I am confused about “heartbeat_transfer->payload, heartbeat_transfer->payload_size”.
How can i access the file “32085.Heartbeat.1.0.uavcan” to make it as a buffer(heartbeat_transfer->payload)?

Please read the rest of the documentation:

CanardRxSubscription heartbeat_subscription;
(void) canardRxSubscribe(&ins,   // Subscribe to messages uavcan.node.Heartbeat.
                         CanardTransferKindMessage,
                         32085,  // The fixed Subject-ID of the Heartbeat message type (see DSDL definition).
                         7,      // The maximum payload size (max DSDL object size) from the DSDL definition.
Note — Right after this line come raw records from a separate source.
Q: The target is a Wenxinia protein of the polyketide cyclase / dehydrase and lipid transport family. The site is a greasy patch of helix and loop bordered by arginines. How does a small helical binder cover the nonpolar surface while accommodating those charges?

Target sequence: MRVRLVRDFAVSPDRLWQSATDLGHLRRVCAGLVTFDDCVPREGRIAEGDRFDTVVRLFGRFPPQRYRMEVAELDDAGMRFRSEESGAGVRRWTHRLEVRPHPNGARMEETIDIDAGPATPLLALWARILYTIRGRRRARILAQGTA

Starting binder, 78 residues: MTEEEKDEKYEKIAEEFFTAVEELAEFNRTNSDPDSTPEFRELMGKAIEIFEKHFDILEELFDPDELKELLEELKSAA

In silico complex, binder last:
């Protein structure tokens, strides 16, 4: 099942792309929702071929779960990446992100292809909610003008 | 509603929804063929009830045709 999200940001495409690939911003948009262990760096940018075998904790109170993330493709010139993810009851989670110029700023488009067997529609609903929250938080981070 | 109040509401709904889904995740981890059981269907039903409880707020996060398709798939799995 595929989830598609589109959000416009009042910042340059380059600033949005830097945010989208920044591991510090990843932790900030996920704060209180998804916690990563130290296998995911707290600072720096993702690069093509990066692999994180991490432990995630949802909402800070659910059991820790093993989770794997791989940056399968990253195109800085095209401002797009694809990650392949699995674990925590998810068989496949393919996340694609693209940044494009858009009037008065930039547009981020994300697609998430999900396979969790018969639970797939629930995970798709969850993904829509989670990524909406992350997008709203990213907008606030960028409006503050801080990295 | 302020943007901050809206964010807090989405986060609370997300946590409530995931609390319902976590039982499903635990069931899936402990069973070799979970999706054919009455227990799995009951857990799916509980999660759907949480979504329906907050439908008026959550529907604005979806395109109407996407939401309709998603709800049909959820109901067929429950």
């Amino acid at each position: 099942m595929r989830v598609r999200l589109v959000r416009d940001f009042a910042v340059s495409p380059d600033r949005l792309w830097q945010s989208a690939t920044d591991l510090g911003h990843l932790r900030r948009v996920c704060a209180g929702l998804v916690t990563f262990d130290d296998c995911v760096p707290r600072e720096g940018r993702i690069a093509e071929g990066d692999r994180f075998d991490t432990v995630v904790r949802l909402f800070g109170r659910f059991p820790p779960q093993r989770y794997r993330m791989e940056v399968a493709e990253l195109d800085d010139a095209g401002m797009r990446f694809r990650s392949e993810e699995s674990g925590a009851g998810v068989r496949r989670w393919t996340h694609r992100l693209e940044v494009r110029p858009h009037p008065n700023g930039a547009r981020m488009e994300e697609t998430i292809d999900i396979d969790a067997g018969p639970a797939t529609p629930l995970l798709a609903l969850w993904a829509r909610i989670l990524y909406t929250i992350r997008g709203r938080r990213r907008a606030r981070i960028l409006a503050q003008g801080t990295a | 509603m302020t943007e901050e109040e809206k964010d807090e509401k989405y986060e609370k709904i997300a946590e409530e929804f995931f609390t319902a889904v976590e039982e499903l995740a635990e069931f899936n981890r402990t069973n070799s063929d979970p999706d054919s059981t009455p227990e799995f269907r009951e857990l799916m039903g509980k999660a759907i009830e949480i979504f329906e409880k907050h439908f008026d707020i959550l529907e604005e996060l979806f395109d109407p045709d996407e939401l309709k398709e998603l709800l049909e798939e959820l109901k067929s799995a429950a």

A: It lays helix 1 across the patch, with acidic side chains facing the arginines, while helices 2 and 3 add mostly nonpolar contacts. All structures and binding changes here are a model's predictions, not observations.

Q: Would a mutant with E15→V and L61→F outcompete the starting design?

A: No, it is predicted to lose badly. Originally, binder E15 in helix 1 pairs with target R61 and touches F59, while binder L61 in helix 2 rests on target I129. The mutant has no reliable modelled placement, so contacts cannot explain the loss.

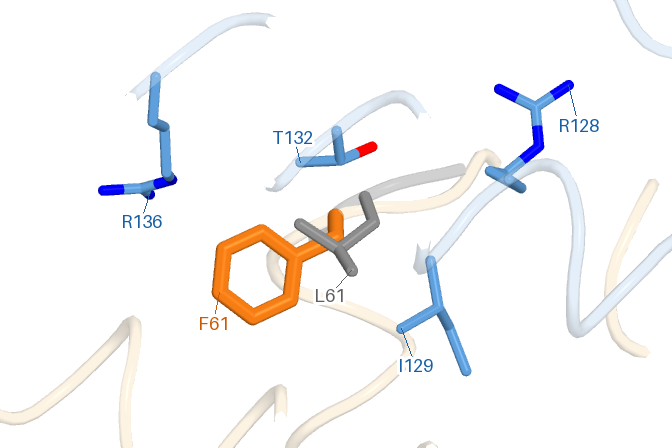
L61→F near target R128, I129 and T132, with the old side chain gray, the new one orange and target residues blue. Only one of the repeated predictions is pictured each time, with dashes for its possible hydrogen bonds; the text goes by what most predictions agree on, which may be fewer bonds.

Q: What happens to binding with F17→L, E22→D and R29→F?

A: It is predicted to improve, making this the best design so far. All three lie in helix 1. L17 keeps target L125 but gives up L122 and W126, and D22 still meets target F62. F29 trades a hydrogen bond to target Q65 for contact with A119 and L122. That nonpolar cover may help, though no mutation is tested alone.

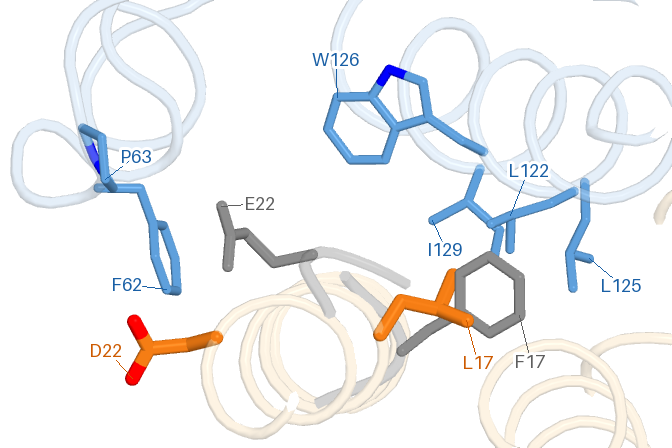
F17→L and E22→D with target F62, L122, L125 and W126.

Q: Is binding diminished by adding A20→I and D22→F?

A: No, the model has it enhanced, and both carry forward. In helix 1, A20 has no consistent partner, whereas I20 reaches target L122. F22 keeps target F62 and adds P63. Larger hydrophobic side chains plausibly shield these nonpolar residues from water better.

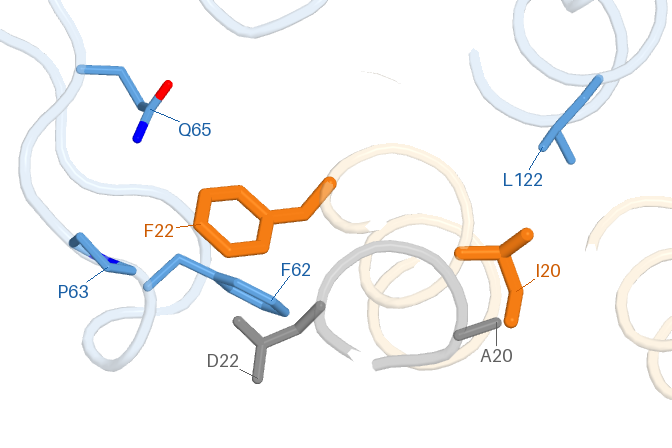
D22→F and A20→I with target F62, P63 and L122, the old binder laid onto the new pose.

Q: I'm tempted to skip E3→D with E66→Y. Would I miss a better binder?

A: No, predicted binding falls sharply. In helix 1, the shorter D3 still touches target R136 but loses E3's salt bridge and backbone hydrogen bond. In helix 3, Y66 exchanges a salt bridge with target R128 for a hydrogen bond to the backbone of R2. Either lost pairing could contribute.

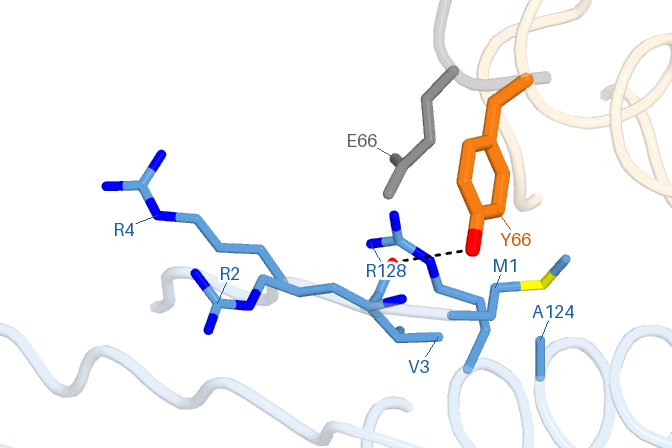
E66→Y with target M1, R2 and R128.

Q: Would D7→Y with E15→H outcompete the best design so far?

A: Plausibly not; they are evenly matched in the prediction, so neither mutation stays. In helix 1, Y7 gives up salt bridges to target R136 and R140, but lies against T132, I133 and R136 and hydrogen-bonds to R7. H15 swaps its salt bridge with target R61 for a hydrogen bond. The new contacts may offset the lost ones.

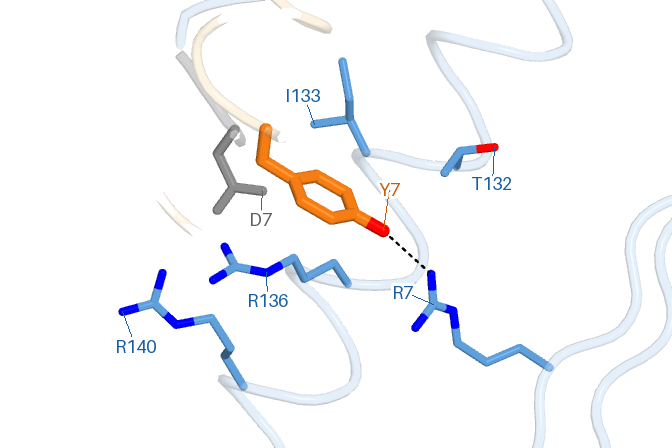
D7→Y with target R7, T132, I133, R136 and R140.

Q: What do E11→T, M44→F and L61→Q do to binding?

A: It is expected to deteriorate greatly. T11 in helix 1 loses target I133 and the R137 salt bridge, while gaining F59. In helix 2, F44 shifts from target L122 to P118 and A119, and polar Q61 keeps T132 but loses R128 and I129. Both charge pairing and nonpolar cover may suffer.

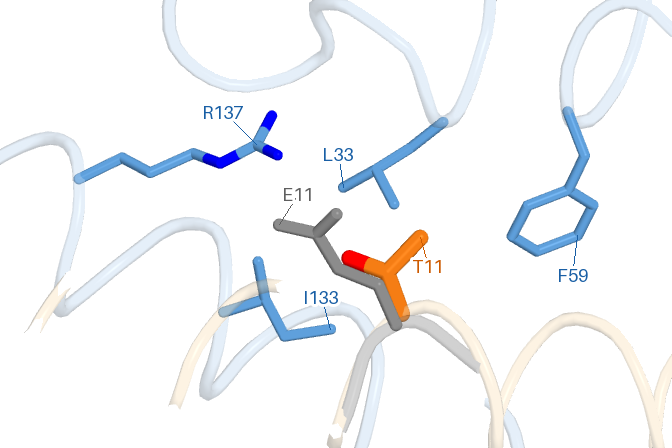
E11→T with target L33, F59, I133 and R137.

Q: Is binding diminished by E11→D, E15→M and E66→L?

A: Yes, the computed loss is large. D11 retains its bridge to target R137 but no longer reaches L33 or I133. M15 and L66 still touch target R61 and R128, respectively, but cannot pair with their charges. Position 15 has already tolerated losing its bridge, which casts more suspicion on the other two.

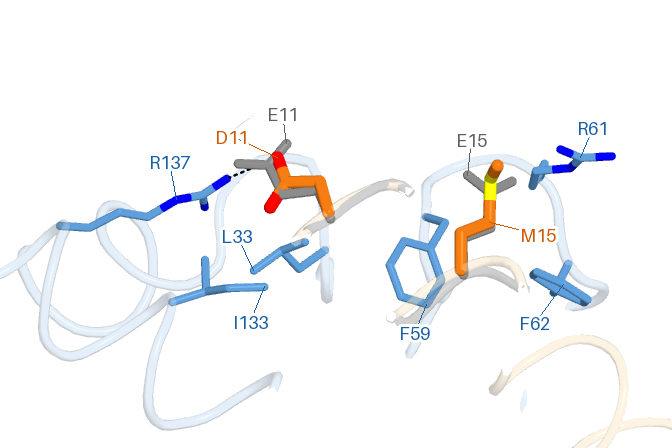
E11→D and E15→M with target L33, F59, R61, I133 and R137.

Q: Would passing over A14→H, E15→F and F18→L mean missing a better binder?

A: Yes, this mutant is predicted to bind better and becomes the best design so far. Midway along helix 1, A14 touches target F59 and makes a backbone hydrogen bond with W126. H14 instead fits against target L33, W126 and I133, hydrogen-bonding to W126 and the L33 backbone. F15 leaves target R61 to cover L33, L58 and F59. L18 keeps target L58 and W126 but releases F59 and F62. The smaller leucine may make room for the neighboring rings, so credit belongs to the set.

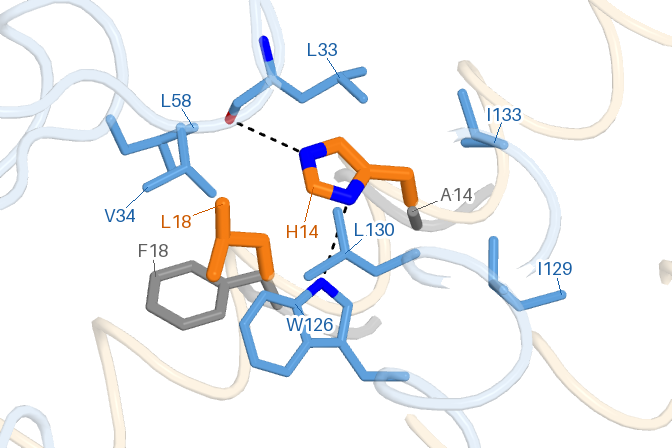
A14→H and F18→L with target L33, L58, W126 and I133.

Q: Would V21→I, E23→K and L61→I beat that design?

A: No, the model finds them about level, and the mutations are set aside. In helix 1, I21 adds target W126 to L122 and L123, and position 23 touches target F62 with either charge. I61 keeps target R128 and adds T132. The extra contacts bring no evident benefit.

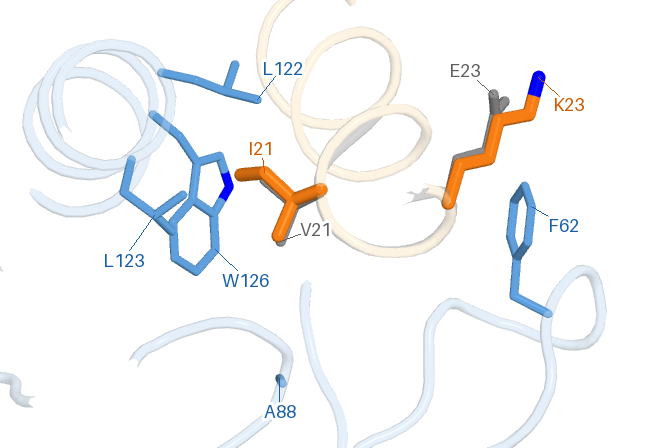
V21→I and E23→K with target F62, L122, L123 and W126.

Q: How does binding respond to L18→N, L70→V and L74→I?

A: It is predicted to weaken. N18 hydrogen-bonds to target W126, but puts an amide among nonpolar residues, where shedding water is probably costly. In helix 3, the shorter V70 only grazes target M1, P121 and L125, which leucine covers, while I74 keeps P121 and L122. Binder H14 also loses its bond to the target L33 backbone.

                         CANARD_DEFAULT_TRANSFER_ID_TIMEOUT_USEC,
                         &heartbeat_subscription);
CanardTransfer transfer;
const int8_t result = canardRxAccept(&ins,
                                     &received_frame,            // The CAN frame received from the bus.
                                     redundant_interface_index,  // If the transport is not redundant, use 0.
                                     &transfer);
if (result < 0)
{
    // An error has occurred: either an argument is invalid or we've ran out of memory.
    // It is possible to statically prove that an out-of-memory will never occur for a given application if
    // the heap is sized correctly; for background, refer to the Robson's Proof and the documentation for O1Heap.
    // Reception of an invalid frame is NOT an error.
    abort();
}
else if (result == 1)
{
    processReceivedTransfer(redundant_interface_index, &transfer);  // A transfer has been received, process it.
    ins.memory_free(&ins, (void*)transfer.payload);  // Deallocate the dynamic memory afterwards.
}
else
{
    // Nothing to do.
    // The received frame is either invalid or it's a non-last frame of a multi-frame transfer.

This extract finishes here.